Start of Block
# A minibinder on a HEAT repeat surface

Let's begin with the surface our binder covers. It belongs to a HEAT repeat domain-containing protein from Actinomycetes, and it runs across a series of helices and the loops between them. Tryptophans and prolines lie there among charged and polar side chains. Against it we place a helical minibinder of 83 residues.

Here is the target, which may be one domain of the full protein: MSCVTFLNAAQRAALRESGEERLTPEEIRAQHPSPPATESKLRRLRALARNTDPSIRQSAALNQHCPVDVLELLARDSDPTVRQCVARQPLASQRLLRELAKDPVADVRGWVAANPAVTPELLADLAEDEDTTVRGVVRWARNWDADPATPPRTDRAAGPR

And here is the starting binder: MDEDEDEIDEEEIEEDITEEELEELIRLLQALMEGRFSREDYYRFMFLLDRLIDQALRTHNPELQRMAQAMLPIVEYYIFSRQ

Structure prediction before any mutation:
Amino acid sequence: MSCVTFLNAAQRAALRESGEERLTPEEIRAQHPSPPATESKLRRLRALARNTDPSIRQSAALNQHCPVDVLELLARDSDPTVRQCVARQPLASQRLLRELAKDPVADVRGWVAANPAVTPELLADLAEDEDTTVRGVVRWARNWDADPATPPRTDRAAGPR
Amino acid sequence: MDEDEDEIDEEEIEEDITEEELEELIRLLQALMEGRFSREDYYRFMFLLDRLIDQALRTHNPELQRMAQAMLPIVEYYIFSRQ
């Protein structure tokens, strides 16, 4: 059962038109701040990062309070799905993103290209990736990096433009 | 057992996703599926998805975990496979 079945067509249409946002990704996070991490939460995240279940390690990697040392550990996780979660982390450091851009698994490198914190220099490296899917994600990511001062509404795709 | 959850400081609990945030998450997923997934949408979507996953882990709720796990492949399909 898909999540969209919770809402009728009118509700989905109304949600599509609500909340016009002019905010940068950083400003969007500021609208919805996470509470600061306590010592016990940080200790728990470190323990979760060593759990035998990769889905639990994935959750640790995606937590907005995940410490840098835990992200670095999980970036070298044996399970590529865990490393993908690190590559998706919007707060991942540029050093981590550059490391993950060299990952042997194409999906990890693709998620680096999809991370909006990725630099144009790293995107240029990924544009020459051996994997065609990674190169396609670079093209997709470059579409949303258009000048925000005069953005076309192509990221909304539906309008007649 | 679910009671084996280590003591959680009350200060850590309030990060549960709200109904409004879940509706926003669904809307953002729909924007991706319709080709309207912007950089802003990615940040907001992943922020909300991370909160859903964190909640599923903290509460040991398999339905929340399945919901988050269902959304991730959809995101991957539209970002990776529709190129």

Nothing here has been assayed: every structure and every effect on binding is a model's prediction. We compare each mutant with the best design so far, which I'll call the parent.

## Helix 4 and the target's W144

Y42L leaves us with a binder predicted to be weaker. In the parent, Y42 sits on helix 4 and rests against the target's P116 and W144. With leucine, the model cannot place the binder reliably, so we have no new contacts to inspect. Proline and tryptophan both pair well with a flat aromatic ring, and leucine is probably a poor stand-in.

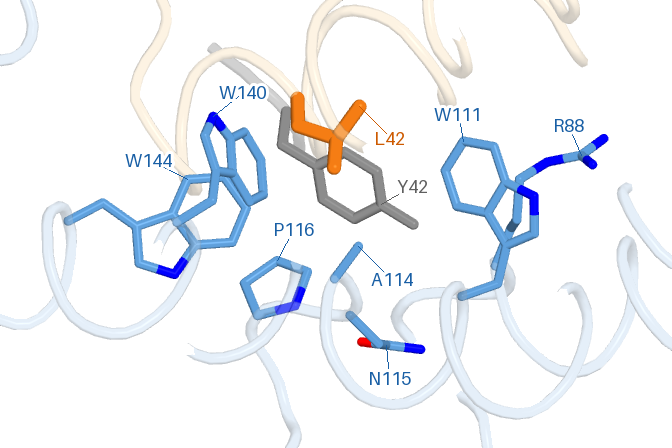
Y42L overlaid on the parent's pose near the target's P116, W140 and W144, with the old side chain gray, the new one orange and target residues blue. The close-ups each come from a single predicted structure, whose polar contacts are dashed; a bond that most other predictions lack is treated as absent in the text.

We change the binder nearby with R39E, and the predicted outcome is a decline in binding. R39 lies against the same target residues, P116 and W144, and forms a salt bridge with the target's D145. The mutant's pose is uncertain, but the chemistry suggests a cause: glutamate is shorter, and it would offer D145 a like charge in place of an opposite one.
End of Block
Wherever the word "contacts" occurs in a line of the listing, copy that line.

Y42L leaves us with a binder predicted to be weaker. In the parent, Y42 sits on helix 4 and rests against the target's P116 and W144. With leucine, the model cannot place the binder reliably, so we have no new contacts to inspect. Proline and tryptophan both pair well with a flat aromatic ring, and leucine is probably a poor stand-in.
Y42L overlaid on the parent's pose near the target's P116, W140 and W144, with the old side chain gray, the new one orange and target residues blue. The close-ups each come from a single predicted structure, whose polar contacts are dashed; a bond that most other predictions lack is treated as absent in the text.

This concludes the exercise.